After five years, a pile of lawsuits and more public meetings than anyone could count, Joseph G. Moujabber’s illegal three-story garage in the North Bluff section of Oak Bluffs started to come down this week.

Construction workers on Monday began to demolish the garage that morphed into a three-story home with no building permit beginning in November of 2003. It signaled the end of a long saga that sparked outrage throughout a neighborhood, involved five local boards and two building inspectors, and cost hundreds of thousands of dollars in legal fees on both sides.

house
Jaxon White

“I’m glad that garage is finally coming down. But I don’t think I’ll ever be comfortable with what happened on that property over the past few years,” selectman Kerry Scott said this week. “It still upsets me that neighbors had to spend their own time and money to defend themselves against their own town.”

She continued: “ I hope we can start to heal now; but I worry the healing process will take a long time.”

All week workers from Joe Cloherty were busy dismantling the building, and by late Monday the walls which once blocked neighbors’ views of the ocean had been removed and daylight could be seen through the wooden frame. By Tuesday the entire third floor and most of the decking was gone.

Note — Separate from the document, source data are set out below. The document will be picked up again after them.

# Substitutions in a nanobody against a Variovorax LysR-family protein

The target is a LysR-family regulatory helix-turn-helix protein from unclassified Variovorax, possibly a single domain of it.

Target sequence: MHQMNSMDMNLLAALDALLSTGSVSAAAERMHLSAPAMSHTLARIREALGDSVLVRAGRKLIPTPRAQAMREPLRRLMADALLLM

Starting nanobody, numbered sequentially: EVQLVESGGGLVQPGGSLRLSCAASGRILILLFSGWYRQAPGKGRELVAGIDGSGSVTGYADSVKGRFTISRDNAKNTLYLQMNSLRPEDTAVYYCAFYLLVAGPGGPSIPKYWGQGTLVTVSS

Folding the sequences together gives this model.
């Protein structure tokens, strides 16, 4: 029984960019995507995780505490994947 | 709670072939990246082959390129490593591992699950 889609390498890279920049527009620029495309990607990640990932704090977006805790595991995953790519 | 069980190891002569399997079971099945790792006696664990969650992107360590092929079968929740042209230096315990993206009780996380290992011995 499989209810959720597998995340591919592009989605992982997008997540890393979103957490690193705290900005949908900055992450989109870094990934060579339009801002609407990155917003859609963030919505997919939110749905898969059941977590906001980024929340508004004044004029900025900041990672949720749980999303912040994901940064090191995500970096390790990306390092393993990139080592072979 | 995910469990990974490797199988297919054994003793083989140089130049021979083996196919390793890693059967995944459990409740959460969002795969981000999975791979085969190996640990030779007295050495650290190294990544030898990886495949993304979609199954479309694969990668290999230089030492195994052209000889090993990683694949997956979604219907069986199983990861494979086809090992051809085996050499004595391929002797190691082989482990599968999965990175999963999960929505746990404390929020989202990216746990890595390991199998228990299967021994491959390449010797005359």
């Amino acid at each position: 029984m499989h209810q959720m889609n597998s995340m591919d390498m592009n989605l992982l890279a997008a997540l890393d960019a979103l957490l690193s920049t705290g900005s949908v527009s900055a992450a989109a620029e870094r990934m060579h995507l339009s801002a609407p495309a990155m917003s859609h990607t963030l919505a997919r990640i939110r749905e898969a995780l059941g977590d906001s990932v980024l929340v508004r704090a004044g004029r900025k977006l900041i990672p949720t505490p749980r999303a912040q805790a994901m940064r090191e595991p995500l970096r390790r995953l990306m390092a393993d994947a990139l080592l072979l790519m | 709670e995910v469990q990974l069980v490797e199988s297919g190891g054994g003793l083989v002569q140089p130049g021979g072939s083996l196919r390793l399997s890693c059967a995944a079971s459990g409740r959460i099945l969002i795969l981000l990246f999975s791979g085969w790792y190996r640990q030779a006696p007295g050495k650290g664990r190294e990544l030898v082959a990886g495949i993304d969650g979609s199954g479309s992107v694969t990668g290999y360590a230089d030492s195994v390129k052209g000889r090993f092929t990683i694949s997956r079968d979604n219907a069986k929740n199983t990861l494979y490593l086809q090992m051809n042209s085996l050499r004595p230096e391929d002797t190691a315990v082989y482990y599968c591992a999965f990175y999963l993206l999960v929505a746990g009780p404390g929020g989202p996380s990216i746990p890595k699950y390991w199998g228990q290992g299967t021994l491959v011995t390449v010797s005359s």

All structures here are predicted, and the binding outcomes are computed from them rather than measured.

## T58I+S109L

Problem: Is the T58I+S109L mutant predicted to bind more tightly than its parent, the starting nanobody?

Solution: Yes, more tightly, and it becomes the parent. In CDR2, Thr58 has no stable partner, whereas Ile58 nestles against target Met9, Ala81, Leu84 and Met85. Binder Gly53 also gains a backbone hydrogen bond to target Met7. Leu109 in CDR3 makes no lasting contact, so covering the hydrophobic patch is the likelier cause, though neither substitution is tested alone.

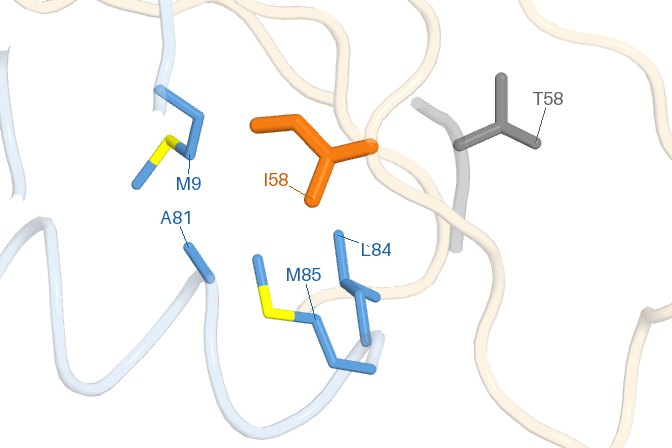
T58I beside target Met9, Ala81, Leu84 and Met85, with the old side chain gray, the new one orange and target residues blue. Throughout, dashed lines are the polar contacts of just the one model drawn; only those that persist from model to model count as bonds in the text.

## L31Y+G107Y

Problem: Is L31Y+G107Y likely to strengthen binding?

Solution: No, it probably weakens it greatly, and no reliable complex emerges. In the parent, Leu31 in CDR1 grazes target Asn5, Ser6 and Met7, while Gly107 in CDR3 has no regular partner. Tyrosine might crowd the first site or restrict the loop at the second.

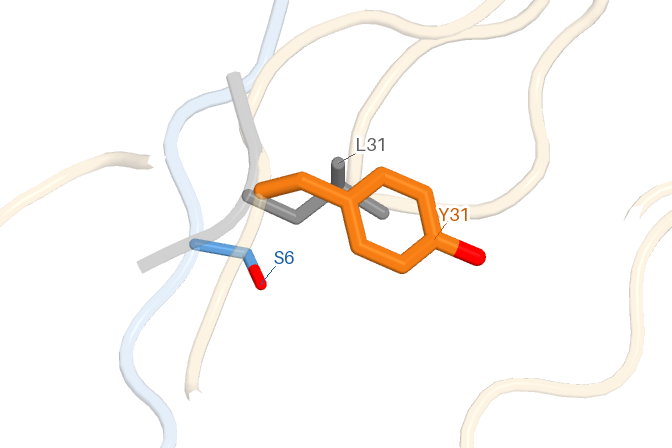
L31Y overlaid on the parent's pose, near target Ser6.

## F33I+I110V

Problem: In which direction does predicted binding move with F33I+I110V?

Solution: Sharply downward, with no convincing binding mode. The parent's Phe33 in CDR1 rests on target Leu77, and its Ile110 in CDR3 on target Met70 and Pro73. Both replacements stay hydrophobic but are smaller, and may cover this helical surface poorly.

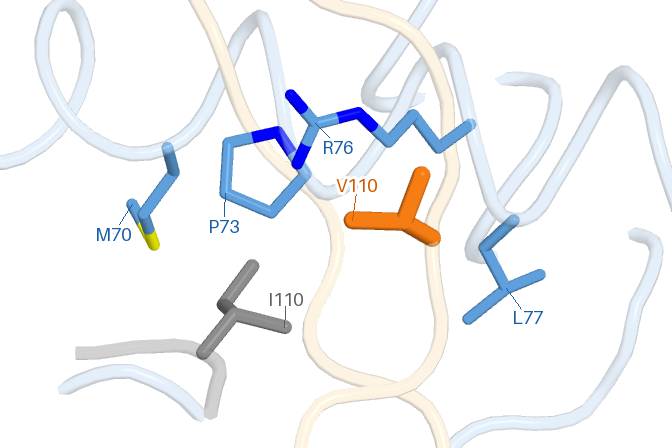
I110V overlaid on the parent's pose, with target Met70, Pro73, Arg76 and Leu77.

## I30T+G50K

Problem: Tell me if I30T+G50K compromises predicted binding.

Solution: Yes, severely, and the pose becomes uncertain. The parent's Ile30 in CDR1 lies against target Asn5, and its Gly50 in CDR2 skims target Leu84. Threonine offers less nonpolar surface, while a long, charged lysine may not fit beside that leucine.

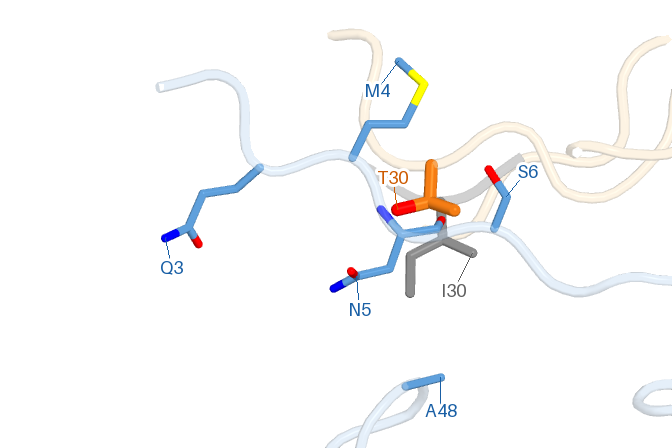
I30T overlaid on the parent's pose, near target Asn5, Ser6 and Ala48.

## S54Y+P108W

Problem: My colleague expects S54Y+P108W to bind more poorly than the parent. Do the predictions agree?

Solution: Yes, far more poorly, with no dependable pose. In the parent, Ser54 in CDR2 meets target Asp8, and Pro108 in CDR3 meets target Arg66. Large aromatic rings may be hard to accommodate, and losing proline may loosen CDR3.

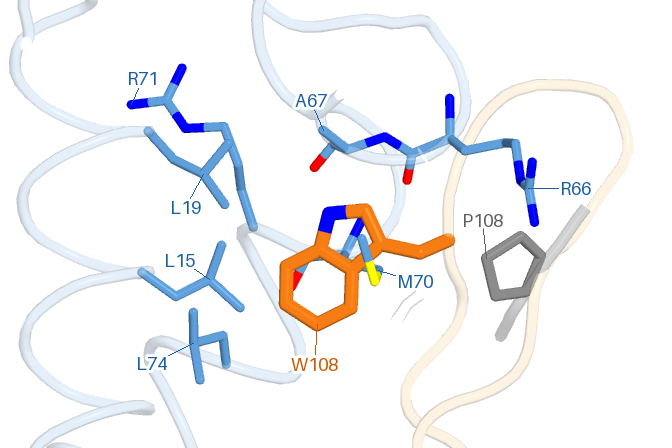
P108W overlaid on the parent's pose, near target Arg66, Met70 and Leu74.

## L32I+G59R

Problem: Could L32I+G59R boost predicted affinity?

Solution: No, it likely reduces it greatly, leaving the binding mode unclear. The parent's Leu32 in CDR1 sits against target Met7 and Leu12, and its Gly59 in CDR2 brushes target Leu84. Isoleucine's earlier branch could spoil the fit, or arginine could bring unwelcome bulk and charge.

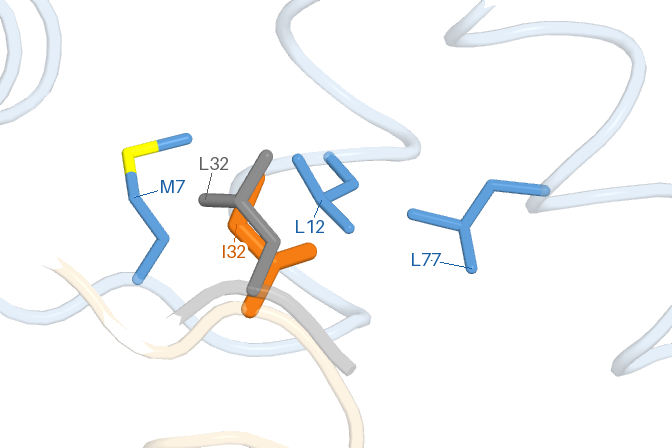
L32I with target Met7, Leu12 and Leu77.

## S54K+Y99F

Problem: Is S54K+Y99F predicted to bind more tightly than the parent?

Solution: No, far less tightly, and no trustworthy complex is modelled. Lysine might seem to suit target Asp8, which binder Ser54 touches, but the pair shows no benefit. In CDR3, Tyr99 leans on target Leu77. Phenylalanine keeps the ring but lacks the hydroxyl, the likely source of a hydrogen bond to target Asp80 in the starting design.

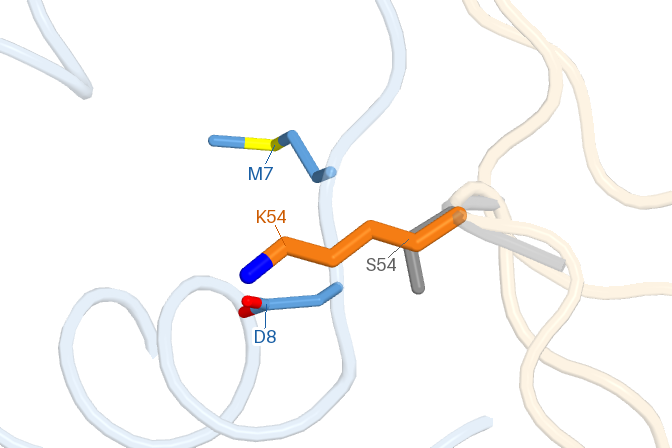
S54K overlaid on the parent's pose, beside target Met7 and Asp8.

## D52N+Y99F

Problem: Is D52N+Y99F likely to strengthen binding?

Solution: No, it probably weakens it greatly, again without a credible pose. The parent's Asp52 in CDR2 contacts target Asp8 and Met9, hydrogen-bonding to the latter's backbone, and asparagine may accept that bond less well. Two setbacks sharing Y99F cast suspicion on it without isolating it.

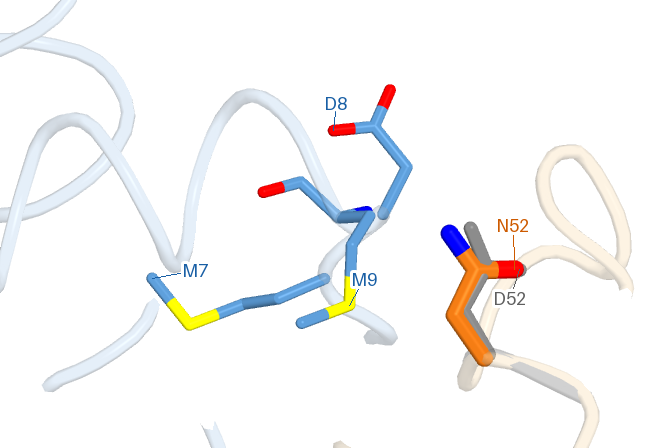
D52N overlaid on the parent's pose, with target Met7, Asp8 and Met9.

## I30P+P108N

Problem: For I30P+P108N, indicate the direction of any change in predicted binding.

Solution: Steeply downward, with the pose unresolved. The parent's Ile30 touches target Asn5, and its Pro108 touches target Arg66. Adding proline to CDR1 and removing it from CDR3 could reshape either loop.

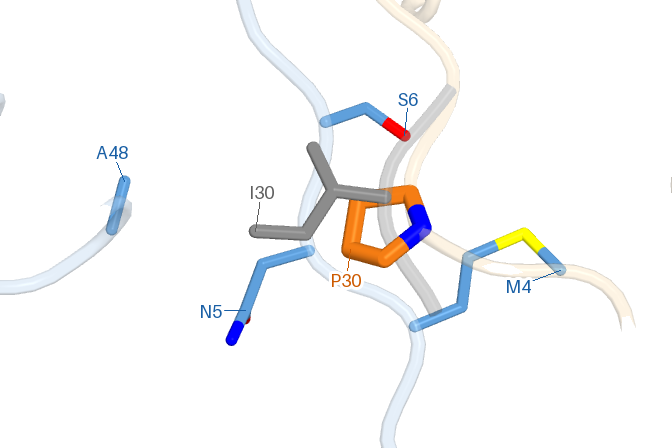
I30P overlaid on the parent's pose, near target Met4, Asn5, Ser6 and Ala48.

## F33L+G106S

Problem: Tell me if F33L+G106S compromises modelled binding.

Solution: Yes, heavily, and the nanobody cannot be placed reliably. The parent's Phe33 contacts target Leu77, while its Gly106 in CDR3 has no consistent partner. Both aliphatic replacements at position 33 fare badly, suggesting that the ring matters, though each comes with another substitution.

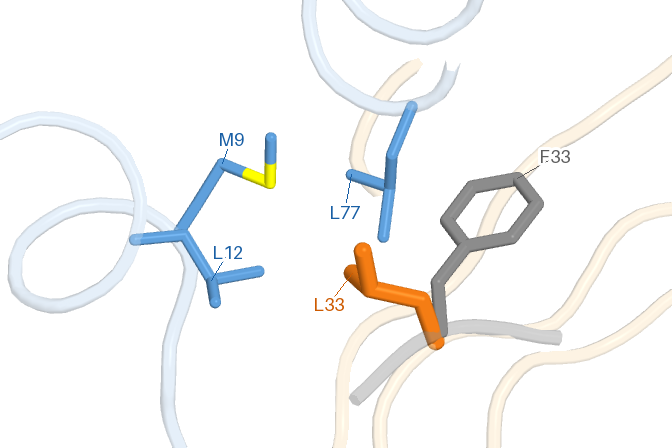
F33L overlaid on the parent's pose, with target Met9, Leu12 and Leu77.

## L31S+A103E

Soon the entire structure will be gone, to be replaced by a new addition to the rear of the Moujabber home off Sea View avenue extension. In October the zoning board of appeals approved a plan to demolish the structure — dubbed garage mahal by critics — and replace it with the 1,600-square-foot addition with a two car garage and living space above.

The story behind the Moujabber garage is by now familiar. In November of 2003 Mr. Moujabber received a town building permit to replace an existing small garage on his property. In less than six months the project grew into a three-story building with multiple balconies, sliding glass doors and a roof deck.

The violation sparked heated opposition throughout the neighborhood.

Under pressure from town officials and neighbors, building inspector Richard Mavro, who has since resigned, revoked the building permit in May, 2004 and ordered the building demolished. The decision was upheld by the town zoning board of appeals later that summer.

In August of 2007 a Dukes County superior court judge overturned the demolition order and sent the garage project back to the Copeland District Review Committee, which has special powers vested in it by the Martha’s Vineyard Commission, for a fresh review. The project has also been the subject of numerous lawsuits, both by abutters and by Mr. Moujabber himself, who has appealed several court decisions and filed a lawsuit to block a review by the MVC.

Even as the three-story garage was being torn down this week, many neighbors who opposed the project over the past four years said they took small comfort in something that should happened a long time ago.

“We should not have had to expend the money we spent to make sure the town reversed its own illegal behavior and finally did the right thing. But we’d do it again if we had to,” said Belleruth Naparstek, an abutter and plaintiff in more than one of the lawsuits.

But Mrs. Naparstek said she hopes the demolition is the symbol of an end to a previous way of doing business in town.

“It is good to note that Oak Bluffs has made significant progress since those days five years ago, when it was normal to expect backhanded deals, based on personal alliances, dubious sweeteners and blind public officials. Zoning regulations were a joke, oversight was nonexistent and cynicism was the norm,” she said.

She also said she was encouraged that selectmen have instructed current building inspector Jerry Wiener to monitor the tear-down to ensure the new structure matches what was approved.

“Without vigilance and an active, involved citizenry, this progress could fall apart. If we don’t keep standing up for our homes, our neighbors and our towns, we’ll all just get what we deserve, and the bad old days with the good old boys will return in a heartbeat,” Mrs. Naparstek said.

Albert Read, another abutter, said he also had mixed feelings about the tear-down. “This came with a great financial cost to many people in the neighborhood, including Mr. Moujabber. I take no comfort in that,” he said.

He added:

“It’s a little premature to celebrate. We haven’t seen what is going up. I trust that it will be permissible. But there is always the possibility of something going up that is different than what was approved,” he said.

“This was a catalyst for enormous change in town. And in my opinion those neighbors [who fought the project] are my heroes. It’s always very painful to speak out against your neighbor . . . but they had the vision and the fortitude to fight for what was right for the town and the entire Island,” said Ms. Scott.

Mr. Moujabber could not be reached for comment.